When you copy from the entries that follow, take only the lines from the one with "Researcher: How does S54N fare?" down to the one with "Modeller: There is", keeping both ends and dropping every picture.
-------
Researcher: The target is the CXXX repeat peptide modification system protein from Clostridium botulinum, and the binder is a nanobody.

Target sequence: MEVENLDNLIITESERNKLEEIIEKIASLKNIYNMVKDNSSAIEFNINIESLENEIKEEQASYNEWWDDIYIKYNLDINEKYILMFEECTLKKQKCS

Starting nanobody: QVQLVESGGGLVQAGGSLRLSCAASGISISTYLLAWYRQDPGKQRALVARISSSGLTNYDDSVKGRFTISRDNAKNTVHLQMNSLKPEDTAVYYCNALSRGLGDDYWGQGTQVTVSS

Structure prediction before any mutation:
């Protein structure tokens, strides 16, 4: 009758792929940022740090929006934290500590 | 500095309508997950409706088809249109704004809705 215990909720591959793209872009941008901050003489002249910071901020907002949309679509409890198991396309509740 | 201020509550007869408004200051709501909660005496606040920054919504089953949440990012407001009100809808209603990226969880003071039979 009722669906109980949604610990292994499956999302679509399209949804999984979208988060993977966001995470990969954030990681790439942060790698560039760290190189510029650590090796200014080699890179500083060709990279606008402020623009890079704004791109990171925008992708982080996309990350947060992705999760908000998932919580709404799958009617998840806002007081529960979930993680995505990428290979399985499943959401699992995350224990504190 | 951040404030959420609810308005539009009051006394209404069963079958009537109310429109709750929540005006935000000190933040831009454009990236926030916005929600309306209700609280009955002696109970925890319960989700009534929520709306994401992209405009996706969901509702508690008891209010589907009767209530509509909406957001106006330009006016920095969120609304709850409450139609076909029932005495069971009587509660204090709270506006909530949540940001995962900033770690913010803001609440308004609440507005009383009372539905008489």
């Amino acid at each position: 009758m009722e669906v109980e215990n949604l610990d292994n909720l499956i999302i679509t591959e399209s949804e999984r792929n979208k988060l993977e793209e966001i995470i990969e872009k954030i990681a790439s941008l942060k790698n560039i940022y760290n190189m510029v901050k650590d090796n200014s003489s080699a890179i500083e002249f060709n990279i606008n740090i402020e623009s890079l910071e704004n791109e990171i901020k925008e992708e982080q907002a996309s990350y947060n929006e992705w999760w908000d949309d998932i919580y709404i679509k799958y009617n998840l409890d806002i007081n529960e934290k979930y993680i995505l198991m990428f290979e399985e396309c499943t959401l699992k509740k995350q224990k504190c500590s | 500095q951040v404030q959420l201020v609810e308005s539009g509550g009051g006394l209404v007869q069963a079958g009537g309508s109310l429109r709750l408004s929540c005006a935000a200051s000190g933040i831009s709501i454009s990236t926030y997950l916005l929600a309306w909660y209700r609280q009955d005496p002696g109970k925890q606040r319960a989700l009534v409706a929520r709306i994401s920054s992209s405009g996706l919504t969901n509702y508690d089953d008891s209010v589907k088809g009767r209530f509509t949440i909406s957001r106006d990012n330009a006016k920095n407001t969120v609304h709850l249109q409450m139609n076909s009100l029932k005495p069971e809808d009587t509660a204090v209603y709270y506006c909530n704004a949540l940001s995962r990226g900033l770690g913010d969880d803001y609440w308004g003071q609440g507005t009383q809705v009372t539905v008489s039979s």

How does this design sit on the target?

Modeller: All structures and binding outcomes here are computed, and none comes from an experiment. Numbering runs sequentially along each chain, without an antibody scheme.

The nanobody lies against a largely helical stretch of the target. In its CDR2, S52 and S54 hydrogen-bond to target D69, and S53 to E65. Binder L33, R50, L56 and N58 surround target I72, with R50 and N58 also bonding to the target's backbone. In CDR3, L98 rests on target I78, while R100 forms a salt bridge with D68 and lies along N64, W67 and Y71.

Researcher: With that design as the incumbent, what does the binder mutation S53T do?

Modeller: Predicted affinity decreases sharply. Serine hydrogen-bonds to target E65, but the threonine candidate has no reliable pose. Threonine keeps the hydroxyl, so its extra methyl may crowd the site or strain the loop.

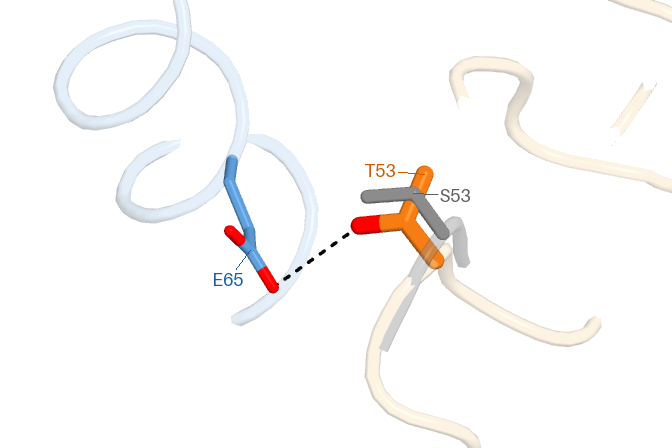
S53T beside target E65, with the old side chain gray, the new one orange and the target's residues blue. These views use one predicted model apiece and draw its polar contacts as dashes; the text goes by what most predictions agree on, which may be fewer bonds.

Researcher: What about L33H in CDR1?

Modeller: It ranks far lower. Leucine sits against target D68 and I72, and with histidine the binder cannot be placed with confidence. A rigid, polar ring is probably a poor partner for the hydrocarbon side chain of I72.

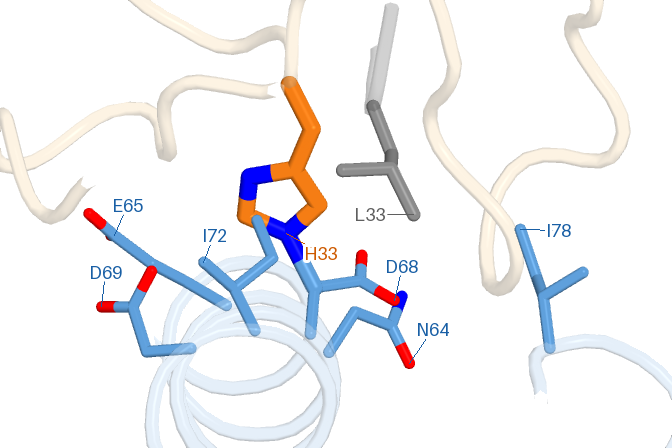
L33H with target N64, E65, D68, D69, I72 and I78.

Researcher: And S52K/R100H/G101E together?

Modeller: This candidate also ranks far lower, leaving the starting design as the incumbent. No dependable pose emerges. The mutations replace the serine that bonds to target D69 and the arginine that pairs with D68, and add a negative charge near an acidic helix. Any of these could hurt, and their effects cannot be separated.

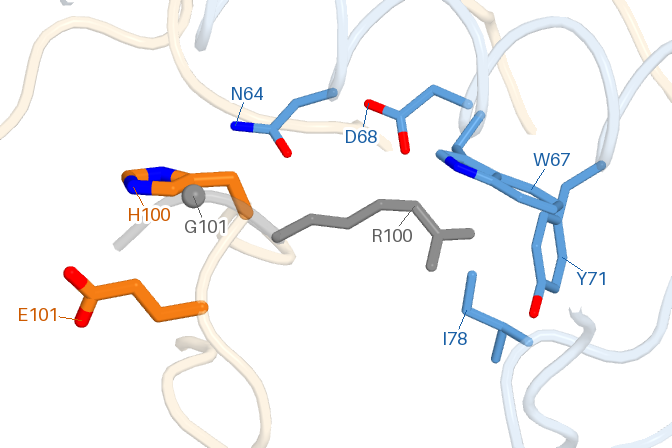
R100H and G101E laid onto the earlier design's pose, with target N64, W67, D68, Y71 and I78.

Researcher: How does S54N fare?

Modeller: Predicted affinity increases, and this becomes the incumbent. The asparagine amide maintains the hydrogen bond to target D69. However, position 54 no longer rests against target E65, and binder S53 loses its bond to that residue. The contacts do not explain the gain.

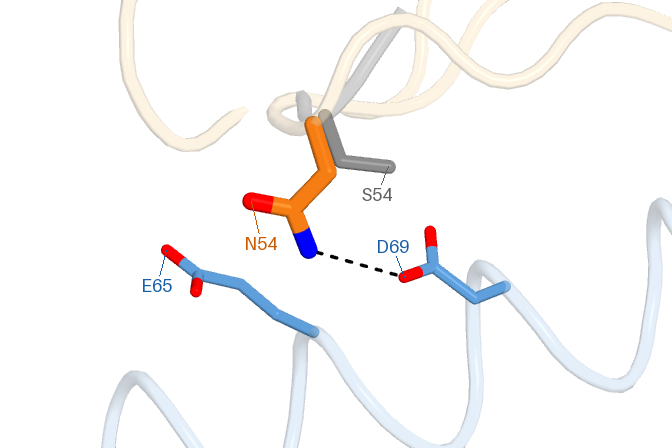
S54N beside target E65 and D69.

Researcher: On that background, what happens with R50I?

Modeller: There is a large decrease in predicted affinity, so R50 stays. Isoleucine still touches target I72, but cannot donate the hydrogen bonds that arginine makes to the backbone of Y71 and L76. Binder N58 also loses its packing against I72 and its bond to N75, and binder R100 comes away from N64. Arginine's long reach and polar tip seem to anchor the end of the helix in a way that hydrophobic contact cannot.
-------
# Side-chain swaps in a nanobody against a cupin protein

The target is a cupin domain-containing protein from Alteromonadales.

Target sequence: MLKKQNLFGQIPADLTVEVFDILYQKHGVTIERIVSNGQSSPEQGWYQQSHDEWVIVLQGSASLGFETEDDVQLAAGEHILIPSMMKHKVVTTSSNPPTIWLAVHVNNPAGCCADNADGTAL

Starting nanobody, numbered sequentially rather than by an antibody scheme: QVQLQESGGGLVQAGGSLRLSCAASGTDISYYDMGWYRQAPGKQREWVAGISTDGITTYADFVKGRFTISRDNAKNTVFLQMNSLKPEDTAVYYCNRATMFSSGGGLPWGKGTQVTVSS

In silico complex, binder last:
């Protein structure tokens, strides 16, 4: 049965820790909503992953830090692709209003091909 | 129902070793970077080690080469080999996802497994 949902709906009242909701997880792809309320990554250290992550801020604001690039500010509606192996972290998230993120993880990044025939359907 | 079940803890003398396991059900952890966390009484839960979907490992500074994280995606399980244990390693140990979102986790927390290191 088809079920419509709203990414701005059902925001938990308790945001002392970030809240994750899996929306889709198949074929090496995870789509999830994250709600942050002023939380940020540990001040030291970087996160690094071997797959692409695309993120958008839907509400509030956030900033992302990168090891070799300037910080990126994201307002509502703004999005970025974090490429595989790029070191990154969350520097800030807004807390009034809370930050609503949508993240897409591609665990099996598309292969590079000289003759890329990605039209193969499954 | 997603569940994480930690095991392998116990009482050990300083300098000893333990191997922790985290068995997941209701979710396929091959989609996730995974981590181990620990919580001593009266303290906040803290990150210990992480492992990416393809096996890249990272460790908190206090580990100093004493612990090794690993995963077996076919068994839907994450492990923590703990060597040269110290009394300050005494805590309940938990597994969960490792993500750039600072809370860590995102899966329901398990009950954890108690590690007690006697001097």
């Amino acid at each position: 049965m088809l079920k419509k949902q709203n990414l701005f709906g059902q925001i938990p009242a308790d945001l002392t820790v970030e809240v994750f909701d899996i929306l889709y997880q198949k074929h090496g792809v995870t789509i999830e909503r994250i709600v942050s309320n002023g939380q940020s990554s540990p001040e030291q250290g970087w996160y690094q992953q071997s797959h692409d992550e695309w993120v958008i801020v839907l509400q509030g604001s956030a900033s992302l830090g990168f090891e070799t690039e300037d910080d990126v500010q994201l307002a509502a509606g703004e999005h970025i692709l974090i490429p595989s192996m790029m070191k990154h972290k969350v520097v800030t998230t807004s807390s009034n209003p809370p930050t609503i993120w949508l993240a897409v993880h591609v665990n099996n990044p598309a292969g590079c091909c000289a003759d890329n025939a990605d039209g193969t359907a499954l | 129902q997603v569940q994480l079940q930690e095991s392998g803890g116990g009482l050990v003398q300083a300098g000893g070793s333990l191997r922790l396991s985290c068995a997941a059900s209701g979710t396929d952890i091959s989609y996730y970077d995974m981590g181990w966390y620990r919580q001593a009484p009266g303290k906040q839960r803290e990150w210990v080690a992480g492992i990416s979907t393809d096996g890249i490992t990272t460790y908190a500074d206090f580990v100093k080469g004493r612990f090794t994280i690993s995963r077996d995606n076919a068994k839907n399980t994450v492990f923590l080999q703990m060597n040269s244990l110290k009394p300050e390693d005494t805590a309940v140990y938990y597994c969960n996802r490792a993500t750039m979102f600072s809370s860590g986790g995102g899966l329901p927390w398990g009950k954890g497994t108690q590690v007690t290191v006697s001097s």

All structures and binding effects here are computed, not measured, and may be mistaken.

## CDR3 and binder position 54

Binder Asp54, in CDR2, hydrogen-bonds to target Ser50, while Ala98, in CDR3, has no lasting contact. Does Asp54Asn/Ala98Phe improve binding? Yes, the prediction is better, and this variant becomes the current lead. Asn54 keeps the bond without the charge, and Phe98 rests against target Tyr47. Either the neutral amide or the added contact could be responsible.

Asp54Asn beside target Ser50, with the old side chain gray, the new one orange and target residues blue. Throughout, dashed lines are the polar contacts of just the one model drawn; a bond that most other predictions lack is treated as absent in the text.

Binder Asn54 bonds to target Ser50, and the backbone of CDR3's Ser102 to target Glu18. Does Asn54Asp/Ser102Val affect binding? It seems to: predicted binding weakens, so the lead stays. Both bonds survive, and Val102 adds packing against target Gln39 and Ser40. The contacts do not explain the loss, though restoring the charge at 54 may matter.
-------
COMPLETED TASK |
Researcher: How does S54N fare?

Modeller: Predicted affinity increases, and this becomes the incumbent. The asparagine amide maintains the hydrogen bond to target D69. However, position 54 no longer rests against target E65, and binder S53 loses its bond to that residue. The contacts do not explain the gain.

S54N beside target E65 and D69.

Researcher: On that background, what happens with R50I?

Modeller: There is a large decrease in predicted affinity, so R50 stays. Isoleucine still touches target I72, but cannot donate the hydrogen bonds that arginine makes to the backbone of Y71 and L76. Binder N58 also loses its packing against I72 and its bond to N75, and binder R100 comes away from N64. Arginine's long reach and polar tip seem to anchor the end of the helix in a way that hydrophobic contact cannot.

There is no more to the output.